_Activity:_
Repeat the lines below exactly as written, please, from the line with "Binder residues carry" to the line with "The site consists", both lines included, and no others.
(Material provided)
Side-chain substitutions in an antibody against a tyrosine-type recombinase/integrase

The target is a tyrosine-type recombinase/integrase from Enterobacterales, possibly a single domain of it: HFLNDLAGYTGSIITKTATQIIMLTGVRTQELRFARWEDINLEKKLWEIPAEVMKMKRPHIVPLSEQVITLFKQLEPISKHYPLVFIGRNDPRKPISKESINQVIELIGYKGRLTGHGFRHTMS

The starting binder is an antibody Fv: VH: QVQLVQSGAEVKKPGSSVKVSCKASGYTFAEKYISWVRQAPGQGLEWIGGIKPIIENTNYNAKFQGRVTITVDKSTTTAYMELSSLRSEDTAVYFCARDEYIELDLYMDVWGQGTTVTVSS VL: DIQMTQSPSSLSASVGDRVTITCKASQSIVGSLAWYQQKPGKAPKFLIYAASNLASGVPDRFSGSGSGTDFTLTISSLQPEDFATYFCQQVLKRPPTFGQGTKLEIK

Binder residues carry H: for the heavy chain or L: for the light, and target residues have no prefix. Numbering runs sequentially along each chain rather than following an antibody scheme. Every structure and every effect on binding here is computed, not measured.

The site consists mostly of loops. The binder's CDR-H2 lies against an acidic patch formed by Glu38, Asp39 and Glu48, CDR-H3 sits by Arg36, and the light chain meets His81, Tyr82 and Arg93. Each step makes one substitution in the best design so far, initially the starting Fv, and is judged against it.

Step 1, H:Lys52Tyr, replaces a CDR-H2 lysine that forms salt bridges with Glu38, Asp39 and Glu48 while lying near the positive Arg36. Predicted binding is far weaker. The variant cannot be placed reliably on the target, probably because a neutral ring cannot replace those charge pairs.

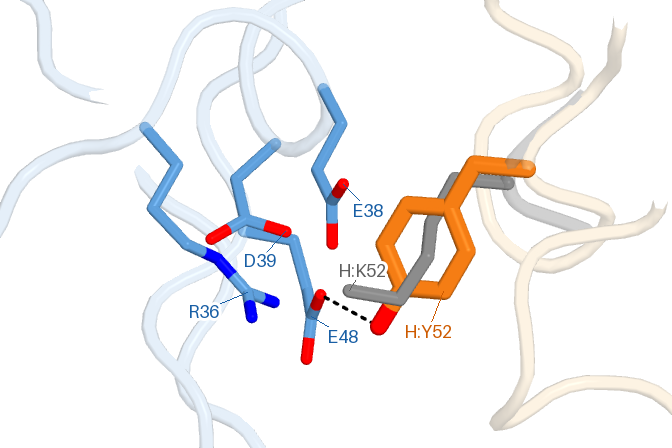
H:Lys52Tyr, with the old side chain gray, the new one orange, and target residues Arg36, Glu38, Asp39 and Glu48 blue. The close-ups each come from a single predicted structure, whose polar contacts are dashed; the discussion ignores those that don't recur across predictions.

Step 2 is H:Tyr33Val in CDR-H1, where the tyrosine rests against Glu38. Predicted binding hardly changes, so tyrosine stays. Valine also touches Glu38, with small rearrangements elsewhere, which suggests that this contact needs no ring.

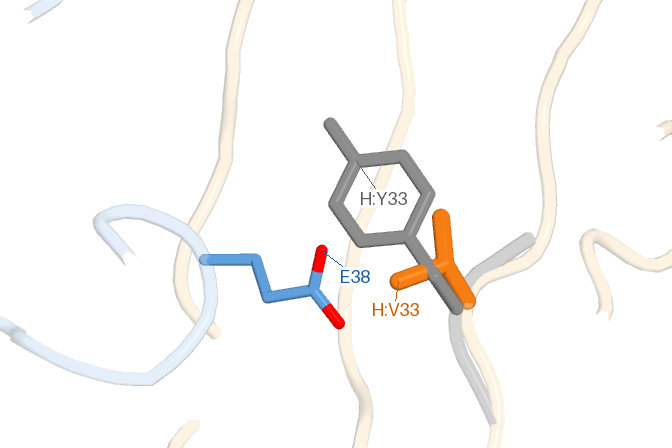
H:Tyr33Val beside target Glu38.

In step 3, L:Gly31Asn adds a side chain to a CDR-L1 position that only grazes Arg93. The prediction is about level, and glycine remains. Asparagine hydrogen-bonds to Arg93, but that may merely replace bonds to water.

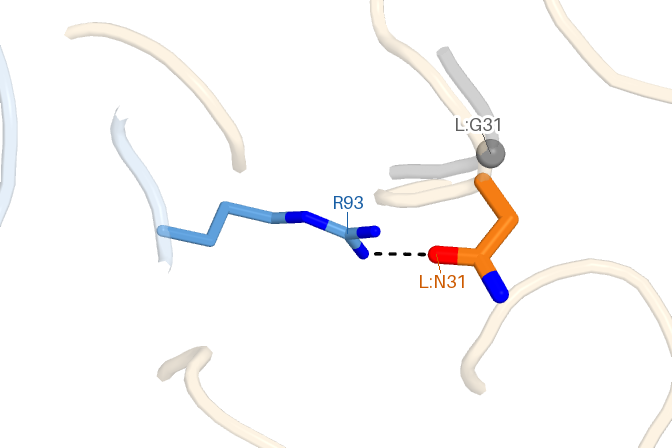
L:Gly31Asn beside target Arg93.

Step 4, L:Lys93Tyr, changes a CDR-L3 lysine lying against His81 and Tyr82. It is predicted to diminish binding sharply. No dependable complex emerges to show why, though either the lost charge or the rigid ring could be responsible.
(End Material provided)
_Response box:_
Binder residues carry H: for the heavy chain or L: for the light, and target residues have no prefix. Numbering runs sequentially along each chain rather than following an antibody scheme. Every structure and every effect on binding here is computed, not measured.

The site consists mostly of loops. The binder's CDR-H2 lies against an acidic patch formed by Glu38, Asp39 and Glu48, CDR-H3 sits by Arg36, and the light chain meets His81, Tyr82 and Arg93. Each step makes one substitution in the best design so far, initially the starting Fv, and is judged against it.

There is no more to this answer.